The two-variant design is a direct range/power/cost tradeoff: AERIS-10N uses a compact 8×16 patch array at roughly 1W×16 output for a 3 km range, aimed at makers and researchers; AERIS-10X swaps in a 32×16 slotted waveguide array and 16 GaN power amplifier boards (10W each) to reach 20 km, a scale more relevant to fixed-site perimeter defense.
What Can Be Built With This
For a critical infrastructure site that wants radar-layer detection — the primary detection modality this section’s steering doc already recommends over RF — without a commercial radar vendor’s price tag:
- Order and assemble the PCBs from
/4_Schematics and Boards Layout/4_7_Production Files(Gerbers, BOM, CPL co-located) - Build or acquire the target antenna array (patch array for AERIS-10N’s 3 km class, or the slotted waveguide array plus GaN amplifier boards for AERIS-10X’s 20 km class)

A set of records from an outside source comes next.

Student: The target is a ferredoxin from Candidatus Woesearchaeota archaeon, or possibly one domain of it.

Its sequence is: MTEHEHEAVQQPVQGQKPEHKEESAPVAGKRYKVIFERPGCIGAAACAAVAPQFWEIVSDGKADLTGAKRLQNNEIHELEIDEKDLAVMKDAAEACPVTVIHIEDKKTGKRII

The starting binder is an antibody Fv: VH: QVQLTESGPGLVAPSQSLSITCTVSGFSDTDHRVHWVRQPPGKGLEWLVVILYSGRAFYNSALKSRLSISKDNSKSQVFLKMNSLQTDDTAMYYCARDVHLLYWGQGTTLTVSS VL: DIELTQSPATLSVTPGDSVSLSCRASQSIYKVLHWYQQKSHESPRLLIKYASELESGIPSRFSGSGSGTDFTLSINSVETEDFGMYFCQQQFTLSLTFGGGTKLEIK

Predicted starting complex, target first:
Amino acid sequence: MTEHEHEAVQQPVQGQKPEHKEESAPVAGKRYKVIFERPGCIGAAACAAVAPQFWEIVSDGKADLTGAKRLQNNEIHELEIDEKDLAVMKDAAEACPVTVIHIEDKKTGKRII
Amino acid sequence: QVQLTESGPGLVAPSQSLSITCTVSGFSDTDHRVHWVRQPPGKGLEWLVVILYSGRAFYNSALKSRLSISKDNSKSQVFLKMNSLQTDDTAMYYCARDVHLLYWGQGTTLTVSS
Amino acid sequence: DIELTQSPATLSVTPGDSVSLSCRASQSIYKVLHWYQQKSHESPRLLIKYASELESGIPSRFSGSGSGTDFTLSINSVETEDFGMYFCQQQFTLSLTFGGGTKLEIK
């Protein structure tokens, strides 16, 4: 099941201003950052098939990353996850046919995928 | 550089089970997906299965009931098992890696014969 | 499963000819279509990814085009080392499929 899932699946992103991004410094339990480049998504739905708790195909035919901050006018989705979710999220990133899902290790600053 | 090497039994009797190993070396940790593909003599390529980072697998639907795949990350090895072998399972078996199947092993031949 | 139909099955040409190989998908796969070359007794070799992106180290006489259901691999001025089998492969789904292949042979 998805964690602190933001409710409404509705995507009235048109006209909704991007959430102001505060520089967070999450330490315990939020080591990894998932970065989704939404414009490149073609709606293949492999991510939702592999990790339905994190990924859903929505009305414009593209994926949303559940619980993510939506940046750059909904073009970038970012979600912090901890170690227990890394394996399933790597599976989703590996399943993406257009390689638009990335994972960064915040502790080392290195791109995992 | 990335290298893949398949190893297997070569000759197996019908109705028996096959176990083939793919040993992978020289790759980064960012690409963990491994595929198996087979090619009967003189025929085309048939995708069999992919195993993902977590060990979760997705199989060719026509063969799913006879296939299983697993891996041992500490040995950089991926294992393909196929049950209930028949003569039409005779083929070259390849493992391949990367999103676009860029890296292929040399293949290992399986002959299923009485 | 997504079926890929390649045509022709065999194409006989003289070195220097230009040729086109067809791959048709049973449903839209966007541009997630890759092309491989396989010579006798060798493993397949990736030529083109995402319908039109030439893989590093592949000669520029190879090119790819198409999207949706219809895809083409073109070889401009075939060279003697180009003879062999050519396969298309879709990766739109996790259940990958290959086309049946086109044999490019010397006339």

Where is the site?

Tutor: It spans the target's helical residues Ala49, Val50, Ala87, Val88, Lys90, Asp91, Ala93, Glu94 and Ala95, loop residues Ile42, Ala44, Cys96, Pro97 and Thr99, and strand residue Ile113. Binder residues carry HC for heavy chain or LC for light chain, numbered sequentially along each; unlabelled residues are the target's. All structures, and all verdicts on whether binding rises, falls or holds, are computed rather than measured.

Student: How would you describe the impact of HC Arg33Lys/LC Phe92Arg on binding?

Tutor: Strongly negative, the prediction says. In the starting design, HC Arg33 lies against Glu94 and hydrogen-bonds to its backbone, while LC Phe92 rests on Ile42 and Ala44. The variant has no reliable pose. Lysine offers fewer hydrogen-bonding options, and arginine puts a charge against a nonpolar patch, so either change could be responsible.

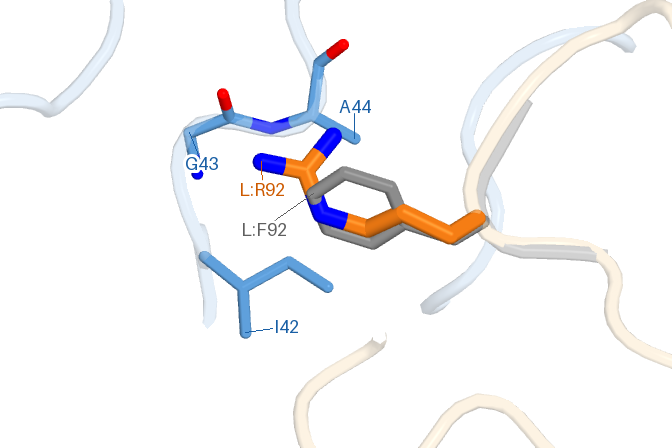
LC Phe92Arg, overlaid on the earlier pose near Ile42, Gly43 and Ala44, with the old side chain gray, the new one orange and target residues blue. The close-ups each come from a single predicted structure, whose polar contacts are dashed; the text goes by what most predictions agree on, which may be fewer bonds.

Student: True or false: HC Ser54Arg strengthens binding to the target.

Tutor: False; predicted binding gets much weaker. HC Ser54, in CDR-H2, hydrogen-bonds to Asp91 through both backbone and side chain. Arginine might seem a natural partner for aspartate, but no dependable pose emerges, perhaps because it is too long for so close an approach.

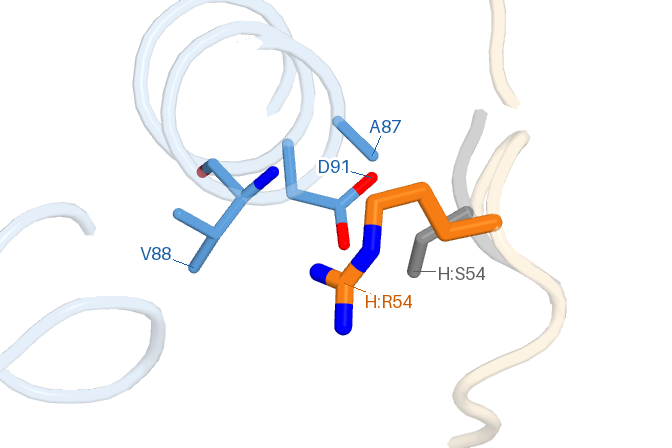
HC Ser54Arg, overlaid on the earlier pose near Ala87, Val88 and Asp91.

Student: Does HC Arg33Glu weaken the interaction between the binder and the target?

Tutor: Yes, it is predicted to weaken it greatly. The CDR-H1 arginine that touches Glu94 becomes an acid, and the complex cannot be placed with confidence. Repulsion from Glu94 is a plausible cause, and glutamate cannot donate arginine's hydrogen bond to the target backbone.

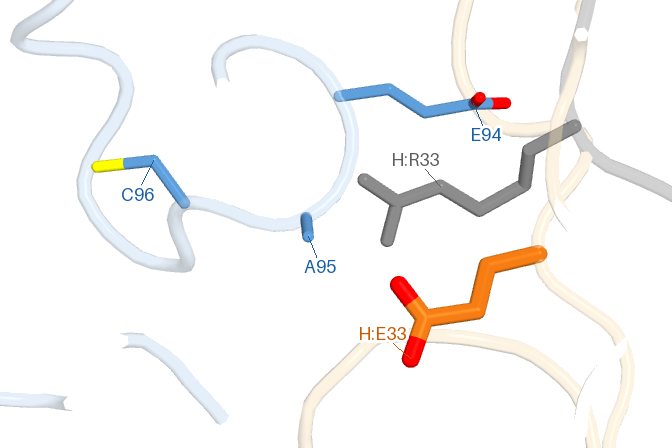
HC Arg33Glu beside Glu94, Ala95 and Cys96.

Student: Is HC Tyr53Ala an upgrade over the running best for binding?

- Flash the STM32 firmware and FPGA bitstream (Vivado toolchain required for FPGA modifications)
- Run the Python GUI for live target plotting with map integration and GPS/IMU-corrected positioning
Because it outputs raw MTI/CFAR-detected tracks rather than a classified drone-vs-bird picture, this is best understood as a detection-layer building block to feed into a larger fusion pipeline — comparable in role to how Echodyne radar is consumed as a component inside other vendors’ C-UAS platforms — rather than a complete end-user C-UAS product on its own.
Crowd Supply Launch
As of a March 17, 2026 project log on the creator’s Hackaday.io project page, AERIS-10 has been formally accepted by Crowd Supply, an open-source-hardware crowdfunding platform backed by Mouser Electronics. Per the creator’s announcement, this brings professional campaign management, fulfillment (picking/packing/shipping/support handled by Crowd Supply), free worldwide shipping for backers, and the possibility of post-campaign distribution through Mouser globally. The campaign is targeting a Q3 2026 launch with first deliveries in late 2026; a pre-launch signup page, campaign video, beta testing with selected partners, and FCC/CE regulatory certification were all in progress as of the announcement. This is a meaningful shift for accessibility: everything documented above (PCB assembly, RF component sourcing, FPGA toolchain) describes building AERIS-10 from the open-source design files, but a Crowd Supply campaign would offer a path to a pre-assembled or kitted unit for the first time.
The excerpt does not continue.